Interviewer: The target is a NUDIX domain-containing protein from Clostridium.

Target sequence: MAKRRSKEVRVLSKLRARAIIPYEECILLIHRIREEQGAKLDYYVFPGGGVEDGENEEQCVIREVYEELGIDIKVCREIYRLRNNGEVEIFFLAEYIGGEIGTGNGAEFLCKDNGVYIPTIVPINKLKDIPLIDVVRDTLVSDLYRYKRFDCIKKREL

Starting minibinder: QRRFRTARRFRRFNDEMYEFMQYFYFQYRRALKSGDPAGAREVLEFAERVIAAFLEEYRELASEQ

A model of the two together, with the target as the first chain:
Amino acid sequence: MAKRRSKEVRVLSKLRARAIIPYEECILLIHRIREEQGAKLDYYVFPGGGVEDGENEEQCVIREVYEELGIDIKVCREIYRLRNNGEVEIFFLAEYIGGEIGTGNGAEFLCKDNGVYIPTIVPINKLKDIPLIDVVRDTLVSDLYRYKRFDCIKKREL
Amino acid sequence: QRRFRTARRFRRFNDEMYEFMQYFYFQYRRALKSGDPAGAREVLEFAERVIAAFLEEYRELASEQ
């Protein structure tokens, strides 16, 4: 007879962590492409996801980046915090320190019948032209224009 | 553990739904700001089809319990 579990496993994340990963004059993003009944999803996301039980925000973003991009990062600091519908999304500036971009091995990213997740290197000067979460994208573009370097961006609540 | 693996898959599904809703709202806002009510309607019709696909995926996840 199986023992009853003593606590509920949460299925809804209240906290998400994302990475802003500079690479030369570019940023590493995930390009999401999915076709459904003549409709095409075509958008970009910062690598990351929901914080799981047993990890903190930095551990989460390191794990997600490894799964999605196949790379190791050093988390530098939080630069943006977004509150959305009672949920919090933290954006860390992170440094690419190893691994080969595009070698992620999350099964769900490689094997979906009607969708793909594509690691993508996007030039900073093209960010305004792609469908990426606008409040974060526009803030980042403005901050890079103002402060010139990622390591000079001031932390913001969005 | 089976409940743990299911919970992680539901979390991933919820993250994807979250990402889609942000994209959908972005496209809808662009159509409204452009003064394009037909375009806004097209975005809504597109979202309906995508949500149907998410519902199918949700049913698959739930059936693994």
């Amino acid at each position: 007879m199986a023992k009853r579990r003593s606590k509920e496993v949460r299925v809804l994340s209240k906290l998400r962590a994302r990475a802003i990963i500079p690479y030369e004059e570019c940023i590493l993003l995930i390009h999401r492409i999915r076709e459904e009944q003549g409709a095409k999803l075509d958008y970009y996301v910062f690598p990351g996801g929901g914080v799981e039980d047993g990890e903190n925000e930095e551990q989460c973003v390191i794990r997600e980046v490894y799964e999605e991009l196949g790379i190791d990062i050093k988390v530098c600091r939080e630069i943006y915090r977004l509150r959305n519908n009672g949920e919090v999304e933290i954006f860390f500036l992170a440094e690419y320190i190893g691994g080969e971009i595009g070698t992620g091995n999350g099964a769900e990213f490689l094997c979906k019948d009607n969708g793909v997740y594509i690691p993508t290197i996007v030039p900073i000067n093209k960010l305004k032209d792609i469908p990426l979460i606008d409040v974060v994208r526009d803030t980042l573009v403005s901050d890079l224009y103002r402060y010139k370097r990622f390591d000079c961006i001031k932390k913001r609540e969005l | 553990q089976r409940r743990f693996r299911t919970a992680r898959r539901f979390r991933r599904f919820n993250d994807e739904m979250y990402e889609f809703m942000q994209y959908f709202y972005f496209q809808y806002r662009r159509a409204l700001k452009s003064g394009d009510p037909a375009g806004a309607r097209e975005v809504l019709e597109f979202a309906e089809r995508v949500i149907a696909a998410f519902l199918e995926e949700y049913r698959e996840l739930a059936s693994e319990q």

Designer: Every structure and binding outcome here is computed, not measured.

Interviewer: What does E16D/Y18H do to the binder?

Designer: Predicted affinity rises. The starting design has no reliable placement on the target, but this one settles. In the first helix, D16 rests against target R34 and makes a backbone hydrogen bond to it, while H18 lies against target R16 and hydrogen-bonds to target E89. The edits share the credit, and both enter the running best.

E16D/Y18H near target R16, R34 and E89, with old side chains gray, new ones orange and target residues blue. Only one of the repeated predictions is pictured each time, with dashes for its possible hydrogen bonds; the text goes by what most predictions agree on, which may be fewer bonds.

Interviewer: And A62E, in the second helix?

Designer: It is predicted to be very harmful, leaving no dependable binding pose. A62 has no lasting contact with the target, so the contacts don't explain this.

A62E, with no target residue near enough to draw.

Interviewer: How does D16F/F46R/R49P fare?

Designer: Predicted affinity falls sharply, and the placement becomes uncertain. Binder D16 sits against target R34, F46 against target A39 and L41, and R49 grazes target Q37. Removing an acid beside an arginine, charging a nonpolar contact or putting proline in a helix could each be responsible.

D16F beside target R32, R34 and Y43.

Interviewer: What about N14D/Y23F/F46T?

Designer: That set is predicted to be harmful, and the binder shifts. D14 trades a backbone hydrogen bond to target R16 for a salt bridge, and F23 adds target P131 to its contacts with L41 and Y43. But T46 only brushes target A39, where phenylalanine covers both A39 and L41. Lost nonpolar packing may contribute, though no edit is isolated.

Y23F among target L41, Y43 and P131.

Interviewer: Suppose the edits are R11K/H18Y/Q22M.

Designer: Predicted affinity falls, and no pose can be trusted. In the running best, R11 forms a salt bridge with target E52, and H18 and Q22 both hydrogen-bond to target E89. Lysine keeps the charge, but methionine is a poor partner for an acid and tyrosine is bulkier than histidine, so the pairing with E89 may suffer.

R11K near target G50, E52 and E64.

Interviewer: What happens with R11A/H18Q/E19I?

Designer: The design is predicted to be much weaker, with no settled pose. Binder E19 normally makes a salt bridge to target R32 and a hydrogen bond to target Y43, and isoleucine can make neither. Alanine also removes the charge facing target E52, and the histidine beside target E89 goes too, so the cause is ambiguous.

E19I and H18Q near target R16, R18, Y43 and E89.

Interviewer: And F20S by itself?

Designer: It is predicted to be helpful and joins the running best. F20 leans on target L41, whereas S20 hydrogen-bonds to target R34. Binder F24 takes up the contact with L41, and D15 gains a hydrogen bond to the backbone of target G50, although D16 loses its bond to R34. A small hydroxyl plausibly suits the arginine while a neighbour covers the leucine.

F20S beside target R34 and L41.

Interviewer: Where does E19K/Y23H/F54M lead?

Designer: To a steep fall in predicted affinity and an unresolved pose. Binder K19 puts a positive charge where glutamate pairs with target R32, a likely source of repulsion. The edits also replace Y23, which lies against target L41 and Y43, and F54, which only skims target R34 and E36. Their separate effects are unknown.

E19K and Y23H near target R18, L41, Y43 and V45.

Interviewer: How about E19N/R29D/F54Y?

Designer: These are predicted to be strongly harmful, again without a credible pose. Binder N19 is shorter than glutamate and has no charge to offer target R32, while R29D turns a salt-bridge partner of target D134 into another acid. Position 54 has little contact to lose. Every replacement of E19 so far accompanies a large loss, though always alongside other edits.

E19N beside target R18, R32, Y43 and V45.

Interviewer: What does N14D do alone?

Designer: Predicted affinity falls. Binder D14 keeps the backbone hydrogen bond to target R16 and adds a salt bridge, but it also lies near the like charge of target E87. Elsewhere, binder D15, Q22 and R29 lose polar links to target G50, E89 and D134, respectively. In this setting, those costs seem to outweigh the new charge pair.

+--

▶ [Problem details]
The entries listed above are to be output exactly. Leave none out.

▶ [Response area]
Interviewer: The target is a NUDIX domain-containing protein from Clostridium.

Target sequence: MAKRRSKEVRVLSKLRARAIIPYEECILLIHRIREEQGAKLDYYVFPGGGVEDGENEEQCVIREVYEELGIDIKVCREIYRLRNNGEVEIFFLAEYIGGEIGTGNGAEFLCKDNGVYIPTIVPINKLKDIPLIDVVRDTLVSDLYRYKRFDCIKKREL

Starting minibinder: QRRFRTARRFRRFNDEMYEFMQYFYFQYRRALKSGDPAGAREVLEFAERVIAAFLEEYRELASEQ

A model of the two together, with the target as the first chain:
Amino acid sequence: MAKRRSKEVRVLSKLRARAIIPYEECILLIHRIREEQGAKLDYYVFPGGGVEDGENEEQCVIREVYEELGIDIKVCREIYRLRNNGEVEIFFLAEYIGGEIGTGNGAEFLCKDNGVYIPTIVPINKLKDIPLIDVVRDTLVSDLYRYKRFDCIKKREL
Amino acid sequence: QRRFRTARRFRRFNDEMYEFMQYFYFQYRRALKSGDPAGAREVLEFAERVIAAFLEEYRELASEQ
């Protein structure tokens, strides 16, 4: 007879962590492409996801980046915090320190019948032209224009 | 553990739904700001089809319990 579990496993994340990963004059993003009944999803996301039980925000973003991009990062600091519908999304500036971009091995990213997740290197000067979460994208573009370097961006609540 | 693996898959599904809703709202806002009510309607019709696909995926996840 199986023992009853003593606590509920949460299925809804209240906290998400994302990475802003500079690479030369570019940023590493995930390009999401999915076709459904003549409709095409075509958008970009910062690598990351929901914080799981047993990890903190930095551990989460390191794990997600490894799964999605196949790379190791050093988390530098939080630069943006977004509150959305009672949920919090933290954006860390992170440094690419190893691994080969595009070698992620999350099964769900490689094997979906009607969708793909594509690691993508996007030039900073093209960010305004792609469908990426606008409040974060526009803030980042403005901050890079103002402060010139990622390591000079001031932390913001969005 | 089976409940743990299911919970992680539901979390991933919820993250994807979250990402889609942000994209959908972005496209809808662009159509409204452009003064394009037909375009806004097209975005809504597109979202309906995508949500149907998410519902199918949700049913698959739930059936693994």
């Amino acid at each position: 007879m199986a023992k009853r579990r003593s606590k509920e496993v949460r299925v809804l994340s209240k906290l998400r962590a994302r990475a802003i990963i500079p690479y030369e004059e570019c940023i590493l993003l995930i390009h999401r492409i999915r076709e459904e009944q003549g409709a095409k999803l075509d958008y970009y996301v910062f690598p990351g996801g929901g914080v799981e039980d047993g990890e903190n925000e930095e551990q989460c973003v390191i794990r997600e980046v490894y799964e999605e991009l196949g790379i190791d990062i050093k988390v530098c600091r939080e630069i943006y915090r977004l509150r959305n519908n009672g949920e919090v999304e933290i954006f860390f500036l992170a440094e690419y320190i190893g691994g080969e971009i595009g070698t992620g091995n999350g099964a769900e990213f490689l094997c979906k019948d009607n969708g793909v997740y594509i690691p993508t290197i996007v030039p900073i000067n093209k960010l305004k032209d792609i469908p990426l979460i606008d409040v974060v994208r526009d803030t980042l573009v403005s901050d890079l224009y103002r402060y010139k370097r990622f390591d000079c961006i001031k932390k913001r609540e969005l | 553990q089976r409940r743990f693996r299911t919970a992680r898959r539901f979390r991933r599904f919820n993250d994807e739904m979250y990402e889609f809703m942000q994209y959908f709202y972005f496209q809808y806002r662009r159509a409204l700001k452009s003064g394009d009510p037909a375009g806004a309607r097209e975005v809504l019709e597109f979202a309906e089809r995508v949500i149907a696909a998410f519902l199918e995926e949700y049913r698959e996840l739930a059936s693994e319990q």

Designer: Every structure and binding outcome here is computed, not measured.

Interviewer: What does E16D/Y18H do to the binder?

Designer: Predicted affinity rises. The starting design has no reliable placement on the target, but this one settles. In the first helix, D16 rests against target R34 and makes a backbone hydrogen bond to it, while H18 lies against target R16 and hydrogen-bonds to target E89. The edits share the credit, and both enter the running best.

E16D/Y18H near target R16, R34 and E89, with old side chains gray, new ones orange and target residues blue. Only one of the repeated predictions is pictured each time, with dashes for its possible hydrogen bonds; the text goes by what most predictions agree on, which may be fewer bonds.

Interviewer: And A62E, in the second helix?

Designer: It is predicted to be very harmful, leaving no dependable binding pose. A62 has no lasting contact with the target, so the contacts don't explain this.

A62E, with no target residue near enough to draw.

Interviewer: How does D16F/F46R/R49P fare?

Designer: Predicted affinity falls sharply, and the placement becomes uncertain. Binder D16 sits against target R34, F46 against target A39 and L41, and R49 grazes target Q37. Removing an acid beside an arginine, charging a nonpolar contact or putting proline in a helix could each be responsible.

D16F beside target R32, R34 and Y43.

Interviewer: What about N14D/Y23F/F46T?

Designer: That set is predicted to be harmful, and the binder shifts. D14 trades a backbone hydrogen bond to target R16 for a salt bridge, and F23 adds target P131 to its contacts with L41 and Y43. But T46 only brushes target A39, where phenylalanine covers both A39 and L41. Lost nonpolar packing may contribute, though no edit is isolated.

Y23F among target L41, Y43 and P131.

Interviewer: Suppose the edits are R11K/H18Y/Q22M.

Designer: Predicted affinity falls, and no pose can be trusted. In the running best, R11 forms a salt bridge with target E52, and H18 and Q22 both hydrogen-bond to target E89. Lysine keeps the charge, but methionine is a poor partner for an acid and tyrosine is bulkier than histidine, so the pairing with E89 may suffer.

R11K near target G50, E52 and E64.

Interviewer: What happens with R11A/H18Q/E19I?

Designer: The design is predicted to be much weaker, with no settled pose. Binder E19 normally makes a salt bridge to target R32 and a hydrogen bond to target Y43, and isoleucine can make neither. Alanine also removes the charge facing target E52, and the histidine beside target E89 goes too, so the cause is ambiguous.

E19I and H18Q near target R16, R18, Y43 and E89.

Interviewer: And F20S by itself?

Designer: It is predicted to be helpful and joins the running best. F20 leans on target L41, whereas S20 hydrogen-bonds to target R34. Binder F24 takes up the contact with L41, and D15 gains a hydrogen bond to the backbone of target G50, although D16 loses its bond to R34. A small hydroxyl plausibly suits the arginine while a neighbour covers the leucine.

F20S beside target R34 and L41.

Interviewer: Where does E19K/Y23H/F54M lead?

Designer: To a steep fall in predicted affinity and an unresolved pose. Binder K19 puts a positive charge where glutamate pairs with target R32, a likely source of repulsion. The edits also replace Y23, which lies against target L41 and Y43, and F54, which only skims target R34 and E36. Their separate effects are unknown.

E19K and Y23H near target R18, L41, Y43 and V45.

Interviewer: How about E19N/R29D/F54Y?

Designer: These are predicted to be strongly harmful, again without a credible pose. Binder N19 is shorter than glutamate and has no charge to offer target R32, while R29D turns a salt-bridge partner of target D134 into another acid. Position 54 has little contact to lose. Every replacement of E19 so far accompanies a large loss, though always alongside other edits.

E19N beside target R18, R32, Y43 and V45.

Interviewer: What does N14D do alone?

Designer: Predicted affinity falls. Binder D14 keeps the backbone hydrogen bond to target R16 and adds a salt bridge, but it also lies near the like charge of target E87. Elsewhere, binder D15, Q22 and R29 lose polar links to target G50, E89 and D134, respectively. In this setting, those costs seem to outweigh the new charge pair.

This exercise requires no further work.